Era la scorsa primavera quando il giornalista triestino de «La Repubblica» Paolo Rumiz, in viaggio alle radici del Po, fece tappa a Senna Lodigiana. Cercava un riparo dove passare la notte e fu così che incontrò il “signore” dell’ostello Giovanni Favari. Una sera di cui il sennese ha un ricordo sfumato dall’ora per lui tarda – anche se erano da poco passate le 22 – e dalla nebbia del sonno: «Ero a letto e il barista Carlo mi venne a chiamare per dirmi che c’erano due pellegrini ad aspettarmi. Misi addosso una tuta e uscii». Fuori era buio, l’ospitaliero trovò davanti a sé Rumiz e il cameramen, ma non li riconobbe. «Si presentarono come semplici pellegrini, avevano l’aria stanca e mi dissero che a Corte Sant’Andrea gli era stato indicato l’ostello dove dormire – prosegue -. Mi fecero una breve intervista sotto il lampione del cinematografo, ero vestito alla bell’e meglio e avevo anche un po’ sonno, così non prestai attenzione a chi erano». Una cosa però la ricorda bene: «Mi domandarono quando tenevano l’ostello aperto e gli risposi che è sempre aperto, anche il giorno di Natale. Rimasero molto stupiti». Accompagnati in stanza, il giornalista e il collega salutarono Favari e il mattino seguente, dopo un caffè insieme, ripartirono. «Pensavo fossero due canoisti, sapevo soltanto che avevano una barca».

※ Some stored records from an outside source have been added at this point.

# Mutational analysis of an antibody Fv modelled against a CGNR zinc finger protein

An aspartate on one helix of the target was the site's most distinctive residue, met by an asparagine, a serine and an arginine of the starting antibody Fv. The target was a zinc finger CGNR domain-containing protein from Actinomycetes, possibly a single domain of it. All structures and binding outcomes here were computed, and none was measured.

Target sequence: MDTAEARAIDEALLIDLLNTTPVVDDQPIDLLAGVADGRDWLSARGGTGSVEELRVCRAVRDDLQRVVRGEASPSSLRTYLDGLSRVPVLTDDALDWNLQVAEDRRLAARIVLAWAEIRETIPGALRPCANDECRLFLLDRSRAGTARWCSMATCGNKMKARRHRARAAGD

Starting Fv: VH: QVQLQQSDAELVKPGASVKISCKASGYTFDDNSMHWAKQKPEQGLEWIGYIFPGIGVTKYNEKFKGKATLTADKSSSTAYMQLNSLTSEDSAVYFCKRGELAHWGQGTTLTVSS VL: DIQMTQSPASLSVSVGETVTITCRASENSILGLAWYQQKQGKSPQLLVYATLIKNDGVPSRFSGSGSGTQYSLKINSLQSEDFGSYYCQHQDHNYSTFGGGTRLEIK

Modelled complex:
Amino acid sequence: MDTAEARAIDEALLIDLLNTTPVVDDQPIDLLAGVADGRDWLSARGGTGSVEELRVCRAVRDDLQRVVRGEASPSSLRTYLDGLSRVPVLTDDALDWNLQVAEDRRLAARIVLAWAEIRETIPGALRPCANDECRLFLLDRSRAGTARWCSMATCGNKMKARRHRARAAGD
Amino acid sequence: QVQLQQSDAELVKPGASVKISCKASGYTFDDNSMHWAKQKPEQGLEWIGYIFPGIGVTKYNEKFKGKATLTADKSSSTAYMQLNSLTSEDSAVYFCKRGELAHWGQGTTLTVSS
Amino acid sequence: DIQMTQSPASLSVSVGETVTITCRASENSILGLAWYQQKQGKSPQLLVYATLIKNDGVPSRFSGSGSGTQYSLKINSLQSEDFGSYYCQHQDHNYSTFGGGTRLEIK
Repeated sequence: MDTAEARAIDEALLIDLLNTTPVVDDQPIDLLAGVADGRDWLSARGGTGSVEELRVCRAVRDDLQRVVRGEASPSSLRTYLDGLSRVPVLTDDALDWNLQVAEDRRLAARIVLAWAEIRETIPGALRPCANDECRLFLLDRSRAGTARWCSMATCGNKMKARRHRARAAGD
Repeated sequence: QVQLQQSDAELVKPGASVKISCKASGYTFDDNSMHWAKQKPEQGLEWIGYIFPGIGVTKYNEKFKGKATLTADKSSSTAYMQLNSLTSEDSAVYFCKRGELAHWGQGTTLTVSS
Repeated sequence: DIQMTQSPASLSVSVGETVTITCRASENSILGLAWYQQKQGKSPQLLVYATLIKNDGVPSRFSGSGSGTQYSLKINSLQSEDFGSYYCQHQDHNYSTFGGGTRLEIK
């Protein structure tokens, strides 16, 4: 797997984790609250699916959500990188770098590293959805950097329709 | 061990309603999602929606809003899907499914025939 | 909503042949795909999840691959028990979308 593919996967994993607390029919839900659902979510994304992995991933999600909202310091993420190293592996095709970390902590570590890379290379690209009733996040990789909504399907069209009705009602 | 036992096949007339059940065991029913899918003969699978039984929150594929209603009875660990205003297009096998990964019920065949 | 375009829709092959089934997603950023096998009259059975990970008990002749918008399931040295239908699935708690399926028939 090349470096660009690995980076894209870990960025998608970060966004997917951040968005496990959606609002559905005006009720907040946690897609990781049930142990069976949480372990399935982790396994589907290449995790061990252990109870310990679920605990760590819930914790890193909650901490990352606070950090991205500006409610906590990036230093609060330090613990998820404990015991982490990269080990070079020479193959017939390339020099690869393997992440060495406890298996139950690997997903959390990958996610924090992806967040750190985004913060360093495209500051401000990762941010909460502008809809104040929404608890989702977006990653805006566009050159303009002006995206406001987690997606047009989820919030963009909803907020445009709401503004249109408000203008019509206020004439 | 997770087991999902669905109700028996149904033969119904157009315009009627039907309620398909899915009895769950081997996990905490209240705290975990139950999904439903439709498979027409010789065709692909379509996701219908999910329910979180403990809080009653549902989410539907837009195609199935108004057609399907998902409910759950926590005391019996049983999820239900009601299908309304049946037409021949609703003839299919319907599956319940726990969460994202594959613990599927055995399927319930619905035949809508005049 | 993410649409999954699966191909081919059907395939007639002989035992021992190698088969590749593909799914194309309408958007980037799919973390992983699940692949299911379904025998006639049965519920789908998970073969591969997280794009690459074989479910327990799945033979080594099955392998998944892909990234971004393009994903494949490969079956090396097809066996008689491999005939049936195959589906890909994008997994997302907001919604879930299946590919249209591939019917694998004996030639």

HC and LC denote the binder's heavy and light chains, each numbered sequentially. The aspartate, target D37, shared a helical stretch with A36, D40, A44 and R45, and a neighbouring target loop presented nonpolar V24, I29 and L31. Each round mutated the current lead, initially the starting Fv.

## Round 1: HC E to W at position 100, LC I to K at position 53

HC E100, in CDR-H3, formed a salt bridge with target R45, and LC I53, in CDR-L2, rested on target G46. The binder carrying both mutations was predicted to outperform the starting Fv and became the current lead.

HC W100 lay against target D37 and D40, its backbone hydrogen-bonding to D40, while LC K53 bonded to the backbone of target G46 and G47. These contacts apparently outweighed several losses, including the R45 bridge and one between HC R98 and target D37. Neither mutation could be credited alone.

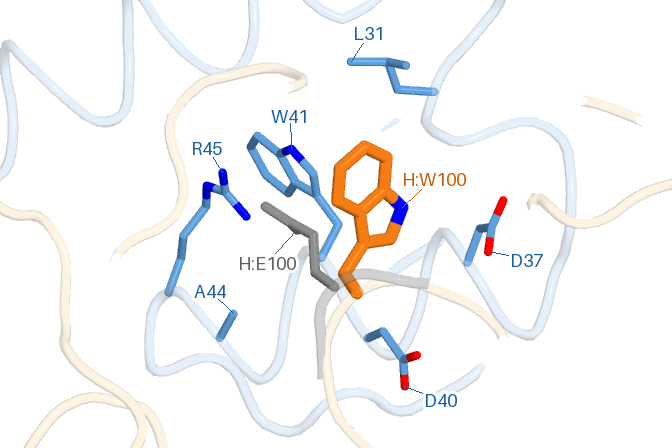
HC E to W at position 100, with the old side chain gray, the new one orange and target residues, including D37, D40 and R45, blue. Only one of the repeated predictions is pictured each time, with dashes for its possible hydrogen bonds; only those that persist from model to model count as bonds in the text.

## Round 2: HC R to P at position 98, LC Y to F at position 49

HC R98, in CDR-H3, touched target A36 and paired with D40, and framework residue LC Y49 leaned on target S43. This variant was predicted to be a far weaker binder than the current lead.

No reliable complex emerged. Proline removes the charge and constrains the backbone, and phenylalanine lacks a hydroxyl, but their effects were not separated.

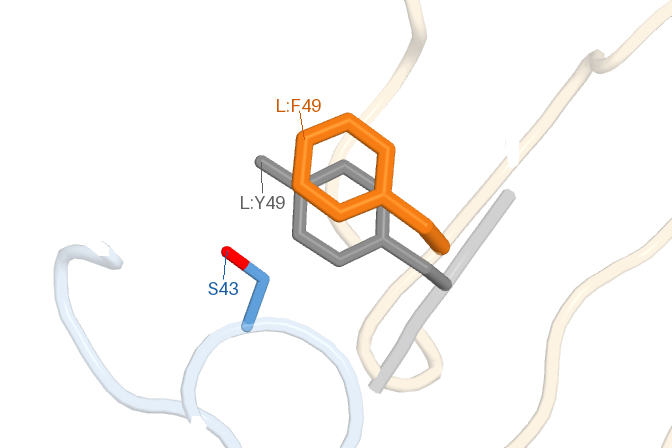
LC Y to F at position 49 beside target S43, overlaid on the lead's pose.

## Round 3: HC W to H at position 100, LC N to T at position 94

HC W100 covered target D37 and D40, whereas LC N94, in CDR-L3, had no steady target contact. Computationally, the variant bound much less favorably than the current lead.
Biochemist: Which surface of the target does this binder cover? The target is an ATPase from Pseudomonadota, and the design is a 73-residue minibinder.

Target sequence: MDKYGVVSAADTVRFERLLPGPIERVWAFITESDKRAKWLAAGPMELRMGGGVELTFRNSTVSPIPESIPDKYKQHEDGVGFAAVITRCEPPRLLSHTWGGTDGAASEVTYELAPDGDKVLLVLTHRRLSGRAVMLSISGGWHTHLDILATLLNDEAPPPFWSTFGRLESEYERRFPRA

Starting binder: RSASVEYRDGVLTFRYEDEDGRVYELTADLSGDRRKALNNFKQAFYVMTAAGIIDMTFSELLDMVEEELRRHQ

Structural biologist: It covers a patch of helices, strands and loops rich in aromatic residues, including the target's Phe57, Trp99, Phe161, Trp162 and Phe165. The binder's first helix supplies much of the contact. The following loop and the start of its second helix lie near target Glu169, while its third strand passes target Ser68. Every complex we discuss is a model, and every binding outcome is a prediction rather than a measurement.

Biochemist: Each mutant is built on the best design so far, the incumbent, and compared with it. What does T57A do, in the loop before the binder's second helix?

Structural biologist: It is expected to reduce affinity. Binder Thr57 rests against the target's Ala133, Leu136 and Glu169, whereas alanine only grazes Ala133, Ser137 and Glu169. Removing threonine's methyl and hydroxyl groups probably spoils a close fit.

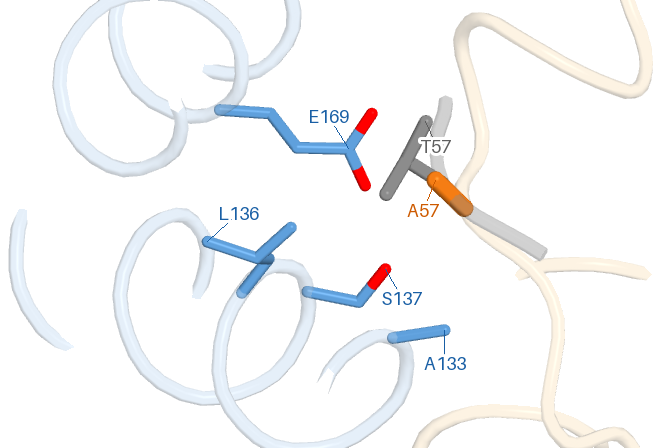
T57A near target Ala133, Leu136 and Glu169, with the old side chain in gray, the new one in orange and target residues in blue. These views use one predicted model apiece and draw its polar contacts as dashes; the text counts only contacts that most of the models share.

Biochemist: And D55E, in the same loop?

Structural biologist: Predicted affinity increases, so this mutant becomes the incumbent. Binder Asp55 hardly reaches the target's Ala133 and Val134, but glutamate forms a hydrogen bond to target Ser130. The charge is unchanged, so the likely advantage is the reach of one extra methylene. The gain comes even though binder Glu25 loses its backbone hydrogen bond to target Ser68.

Favari scoprì l’identità dei due sconosciuti solo qualche giorno più tardi, quando «un signore di Senna che legge “Repubblica” mi disse che sul giornale si parlava del viaggio di Rumiz a Corte Sant’Andrea». Il diario del giornalista pubblicato a puntate sul quotidiano è diventato un libro, Il risveglio del Fiume Segreto, dove Rumiz racconta come solo lui sa fare l’incontro con Favari: «Anche Alex e il capitano temporaneamente se ne andarono, inghiottiti dal bosco, in direzione di Senna Lodigiana, dove avevano trovato da dormire in un ospizio della Francigena. […] Ma un tipo solenne di nome Giovanni, chiamato dal sindaco grazie all’intermediazione di un barista, aveva aperto loro l’ostello del pellegrino, offrendo una stanza in coabitazione con una pittrice inglese delicata come una duchessa e capace di russare come un camionista. “Io appartengo al Sovrano Ordine Militare di Malta e seguo la regola di San Benedetto”, aveva premesso l’uomo venuto dal Medioevo, precisando che quello di Senna non era un albergo ma una missione. “Noi ospitalieri siamo in cinque - aveva detto - seguiamo l’hora et labora, e la nostra è una pratica millenaria gratuita si rivolge ai pellegrini poveri. Vogliamo che Senna sia un punto di riferimento per tutti quelli che passano”. Poi aveva evocato il Grande fiume, i secoli di mercanzie che ci erano passati sopra, il vino e l’olio che la Serenissima aveva portato in barca fino a Pavia. Un tipo che si prendeva sul serio, e alle celebrazioni del Transitus si vestiva da vescovo Sigerico in processione». Un magico specchio tra la realtà e la narrazione.